Thu Jun 26 01:21:00 PDT 2008

By Umesh Desai

HONG KONG, June 26 (Reuters) – Amid the global credit crisis, more companies are looking to release cash locked up in big ticket assets like planes, ships and real estate through sale and leaseback agreements.

But this is often at the risk of increased leverage and reduced transparency.

While softening property prices have slowed the pace for deals involving real estate, the entry of new buyers such as pension funds and insurance firms will revitalise this form of corporate finance.

"We have seen quite a substantial increase in enquiries since the financial turmoil began last year," said Ole Hjertaker, Oslo-based chief financial officer of Ship Finance Management AS, which buys ships and leases them back to shipping companies.

The New York Stock Exchange-listed firm had focused a lot of its efforts in 2007 on marketing campaigns, but in the current year there was no time for pitching deals, such was the increase in demand for sale and leaseback, Hjertaker said.

In May, it executed an $850 million deal with Norwegian oilfield services group Seadrill <SDRL.OL>, the biggest ever sale and leaseback contract in the marine industry, he added.

Although Seadrill did not make any capital gain on the transaction, its shares soared on the Oslo stock exchange after it hinted the cash from the sale could be paid out as dividend.

But applications such as these are raising alarm bells.

"In a sale and leaseback transaction, if you use the money to repay debt it’s broadly neutral for the credit — you are replacing one form of financing with another," said Frederic Gits, senior director at Fitch Ratings.

"But if you are giving the money back to shareholders you are increasing the leverage of the company," he said, while warning about excessive payments towards stock-friendly items like share buybacks and dividends.

OPAQUE FINANCIALS

Gits says such transactions could also result in reduced transparency because information about the seller’s future obligations related to lease payments would not appear on the liability side of the balance sheet.

"Companies entering into sale and leaseback transactions become less transparent and more difficult to analyse," he said.

Meanwhile, financing companies are girding for more business at a time when unsecured credit is difficult to obtain.
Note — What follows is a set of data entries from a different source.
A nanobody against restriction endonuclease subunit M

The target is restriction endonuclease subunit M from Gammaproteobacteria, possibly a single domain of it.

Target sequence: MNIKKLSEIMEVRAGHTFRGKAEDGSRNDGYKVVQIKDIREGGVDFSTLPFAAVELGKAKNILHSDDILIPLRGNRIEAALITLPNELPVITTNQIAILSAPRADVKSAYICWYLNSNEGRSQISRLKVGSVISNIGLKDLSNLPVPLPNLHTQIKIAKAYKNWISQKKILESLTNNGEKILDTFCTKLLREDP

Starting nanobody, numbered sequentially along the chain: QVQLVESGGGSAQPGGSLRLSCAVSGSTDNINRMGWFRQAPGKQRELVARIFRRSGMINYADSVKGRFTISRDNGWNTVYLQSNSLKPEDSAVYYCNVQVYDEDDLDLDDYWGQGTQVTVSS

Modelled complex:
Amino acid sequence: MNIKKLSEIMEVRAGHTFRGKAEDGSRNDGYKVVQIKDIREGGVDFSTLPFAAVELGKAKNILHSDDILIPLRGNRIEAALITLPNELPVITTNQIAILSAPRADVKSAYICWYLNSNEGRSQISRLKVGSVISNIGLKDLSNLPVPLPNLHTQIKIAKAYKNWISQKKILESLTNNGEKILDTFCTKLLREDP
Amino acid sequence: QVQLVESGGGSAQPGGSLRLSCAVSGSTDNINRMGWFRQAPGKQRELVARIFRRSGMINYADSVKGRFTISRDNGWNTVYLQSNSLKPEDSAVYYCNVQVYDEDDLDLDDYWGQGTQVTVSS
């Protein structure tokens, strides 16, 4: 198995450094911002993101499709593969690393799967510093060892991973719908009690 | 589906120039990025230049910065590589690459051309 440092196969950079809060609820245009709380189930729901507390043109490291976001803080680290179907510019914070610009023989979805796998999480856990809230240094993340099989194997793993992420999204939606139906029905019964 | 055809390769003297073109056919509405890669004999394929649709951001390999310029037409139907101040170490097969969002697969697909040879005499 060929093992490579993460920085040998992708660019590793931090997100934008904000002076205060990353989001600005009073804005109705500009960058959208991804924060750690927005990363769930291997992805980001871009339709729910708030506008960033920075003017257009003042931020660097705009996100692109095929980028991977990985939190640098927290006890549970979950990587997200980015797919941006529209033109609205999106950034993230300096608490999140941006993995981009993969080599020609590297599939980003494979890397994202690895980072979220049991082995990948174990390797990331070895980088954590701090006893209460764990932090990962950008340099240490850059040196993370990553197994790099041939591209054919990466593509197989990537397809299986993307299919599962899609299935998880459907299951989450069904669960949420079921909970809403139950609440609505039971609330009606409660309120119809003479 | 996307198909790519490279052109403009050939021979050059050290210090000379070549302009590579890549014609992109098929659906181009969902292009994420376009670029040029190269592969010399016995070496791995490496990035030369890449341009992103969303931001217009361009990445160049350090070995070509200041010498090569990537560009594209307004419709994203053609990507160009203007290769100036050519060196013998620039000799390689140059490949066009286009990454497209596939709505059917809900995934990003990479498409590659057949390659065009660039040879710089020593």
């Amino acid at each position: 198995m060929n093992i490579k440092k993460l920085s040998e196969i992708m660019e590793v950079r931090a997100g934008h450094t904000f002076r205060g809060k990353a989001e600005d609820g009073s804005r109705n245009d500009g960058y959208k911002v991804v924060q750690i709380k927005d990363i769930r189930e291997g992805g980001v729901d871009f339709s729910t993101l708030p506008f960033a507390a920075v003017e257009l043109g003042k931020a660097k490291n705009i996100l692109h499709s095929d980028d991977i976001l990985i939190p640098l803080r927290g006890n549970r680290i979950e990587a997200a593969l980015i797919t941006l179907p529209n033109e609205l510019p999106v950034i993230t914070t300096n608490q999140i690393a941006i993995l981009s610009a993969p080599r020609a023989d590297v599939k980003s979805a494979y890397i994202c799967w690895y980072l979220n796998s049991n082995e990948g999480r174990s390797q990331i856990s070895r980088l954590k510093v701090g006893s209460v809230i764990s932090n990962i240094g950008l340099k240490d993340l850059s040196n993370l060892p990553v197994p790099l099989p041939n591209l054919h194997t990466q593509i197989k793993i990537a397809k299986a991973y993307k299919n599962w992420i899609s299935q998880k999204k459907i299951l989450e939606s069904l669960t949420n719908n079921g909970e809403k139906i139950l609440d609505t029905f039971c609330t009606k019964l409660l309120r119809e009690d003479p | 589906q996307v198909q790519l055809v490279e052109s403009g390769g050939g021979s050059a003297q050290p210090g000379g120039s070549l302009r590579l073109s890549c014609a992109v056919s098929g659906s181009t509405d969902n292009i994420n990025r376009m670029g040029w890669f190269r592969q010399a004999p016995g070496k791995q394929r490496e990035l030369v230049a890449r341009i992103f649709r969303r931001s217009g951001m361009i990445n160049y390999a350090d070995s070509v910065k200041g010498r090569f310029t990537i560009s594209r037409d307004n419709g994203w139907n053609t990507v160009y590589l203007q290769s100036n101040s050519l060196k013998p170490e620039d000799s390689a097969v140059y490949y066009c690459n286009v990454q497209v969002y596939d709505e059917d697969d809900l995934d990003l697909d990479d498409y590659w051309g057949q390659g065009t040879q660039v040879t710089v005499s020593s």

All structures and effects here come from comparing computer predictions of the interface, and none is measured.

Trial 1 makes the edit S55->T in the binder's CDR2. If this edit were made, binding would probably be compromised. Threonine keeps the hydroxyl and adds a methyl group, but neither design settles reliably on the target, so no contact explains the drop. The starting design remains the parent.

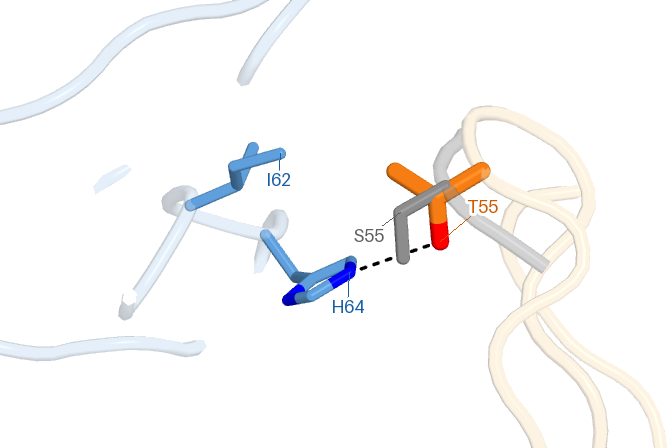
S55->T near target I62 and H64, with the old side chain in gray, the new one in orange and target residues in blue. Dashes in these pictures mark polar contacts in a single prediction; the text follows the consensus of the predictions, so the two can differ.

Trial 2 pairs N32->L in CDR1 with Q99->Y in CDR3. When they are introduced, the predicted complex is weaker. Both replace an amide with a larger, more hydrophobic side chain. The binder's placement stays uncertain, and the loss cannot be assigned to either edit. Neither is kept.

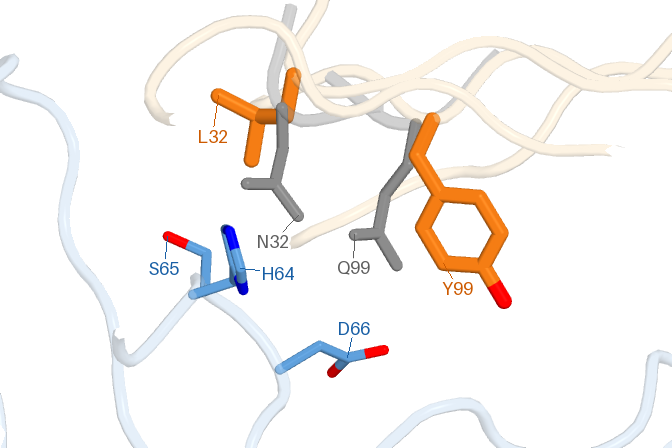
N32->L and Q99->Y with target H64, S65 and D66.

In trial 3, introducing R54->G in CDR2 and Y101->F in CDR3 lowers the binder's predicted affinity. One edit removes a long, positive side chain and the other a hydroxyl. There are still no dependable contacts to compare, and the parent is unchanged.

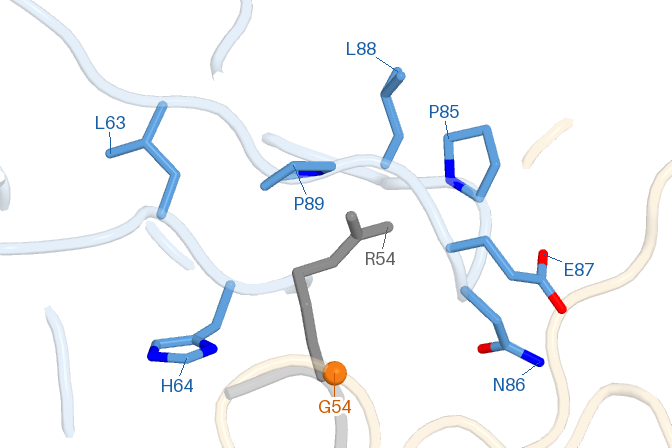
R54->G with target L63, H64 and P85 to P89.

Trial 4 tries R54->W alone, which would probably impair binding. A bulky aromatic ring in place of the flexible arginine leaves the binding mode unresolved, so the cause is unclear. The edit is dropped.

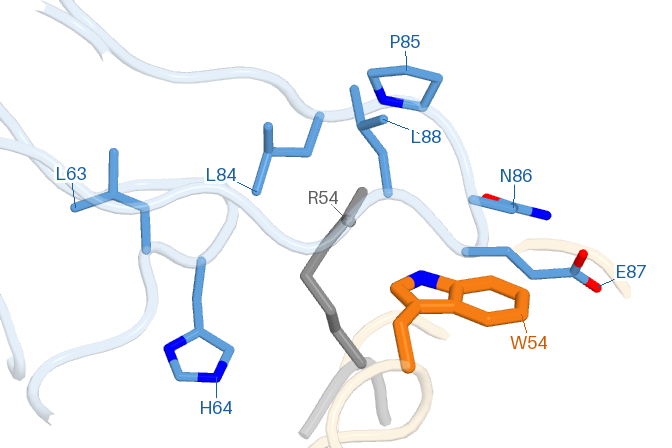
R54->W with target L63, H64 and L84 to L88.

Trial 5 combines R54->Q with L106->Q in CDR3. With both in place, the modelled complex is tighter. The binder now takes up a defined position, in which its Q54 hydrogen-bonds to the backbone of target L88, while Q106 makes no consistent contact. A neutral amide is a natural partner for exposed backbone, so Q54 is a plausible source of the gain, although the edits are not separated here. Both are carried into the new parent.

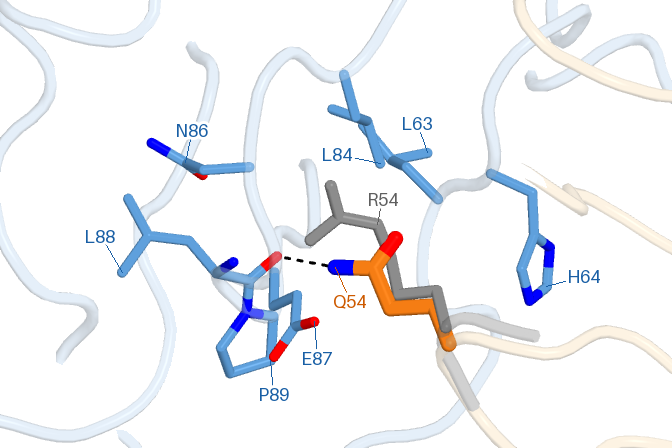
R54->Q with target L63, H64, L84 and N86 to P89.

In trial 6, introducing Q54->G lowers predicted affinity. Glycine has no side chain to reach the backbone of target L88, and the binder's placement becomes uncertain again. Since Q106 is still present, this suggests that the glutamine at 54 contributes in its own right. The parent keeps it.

BOC Aviation, the aircraft leasing arm of the Bank of China <601988.SS><3988.HK>, is focusing on buying from airlines that cannot finance their orders due to the global credit crunch.

The company has a $1 billion credit line from its parent bank and another $500 million in loans and cash that it is able to tap for purchases, as it anticipates growing demand for sale and leaseback deals.

"There are three catalysts for this — the credit crunch in the banking system, the record backlog of 7-½ years of orders in the aircraft industry and soaring fuel prices that are hurting airline profitability," said its chief executive Robert Martin.

The Singapore-based CEO predicts activity will peak around 2010 as manufacturers increase production to meet this backlog. Financing needs would have risen 50 percent by then, he said.

PROPERTY DEALS

The property sector, which has seen some moderation in sale and leaseback activity in the wake of falling real estate prices, is expected to see higher volumes as insurance companies such as Prudential Plc <PRU.L> bridge the gap left by debt-fuelled buyers such as private equity firms.

"Despite the relative paucity of debt funding, there is still a lot of equity available for property market investments," said Revathi Padmakumar, London-based head of real estate at KPMG Corporate Finance.

That trend will also spread to less-mature markets like Asia as professional landlords replace local developers and operators.

"Japan and Korea should see the strongest volume growth given the level of market maturity," said Brian Chinappi, managing director at RREEF, the global alternative investment business of Deutsche Bank’s asset management division.

"Growth in China will be slower because most multinational corporate owner occupation is within the industrial sector."

But sellers will have to tread carefully as rating agencies take a cautious view.

Tesco <TSCO.L>, the world’s fifth-largest retailer, is in the midst of selling some property to release billions of pounds of value from its real estate.

The amount of its portfolio that is owner-occupied, rather than leased from a landlord, dipped to 80 percent from about 83 percent a year ago. It has realised 1.4 billion pounds as part of a property sell-off worth more than 5 billion pounds.

However, Standard & Poor’s said this is hitting the retailer’s financial profile.

"Rapid new space expansion and store-premises sales and leaseback transactions inflated the group’s rent expenses and operating lease commitments," the agency said, after cutting Tesco’s rating to A from A-plus, while revising its outlook to negative from stable.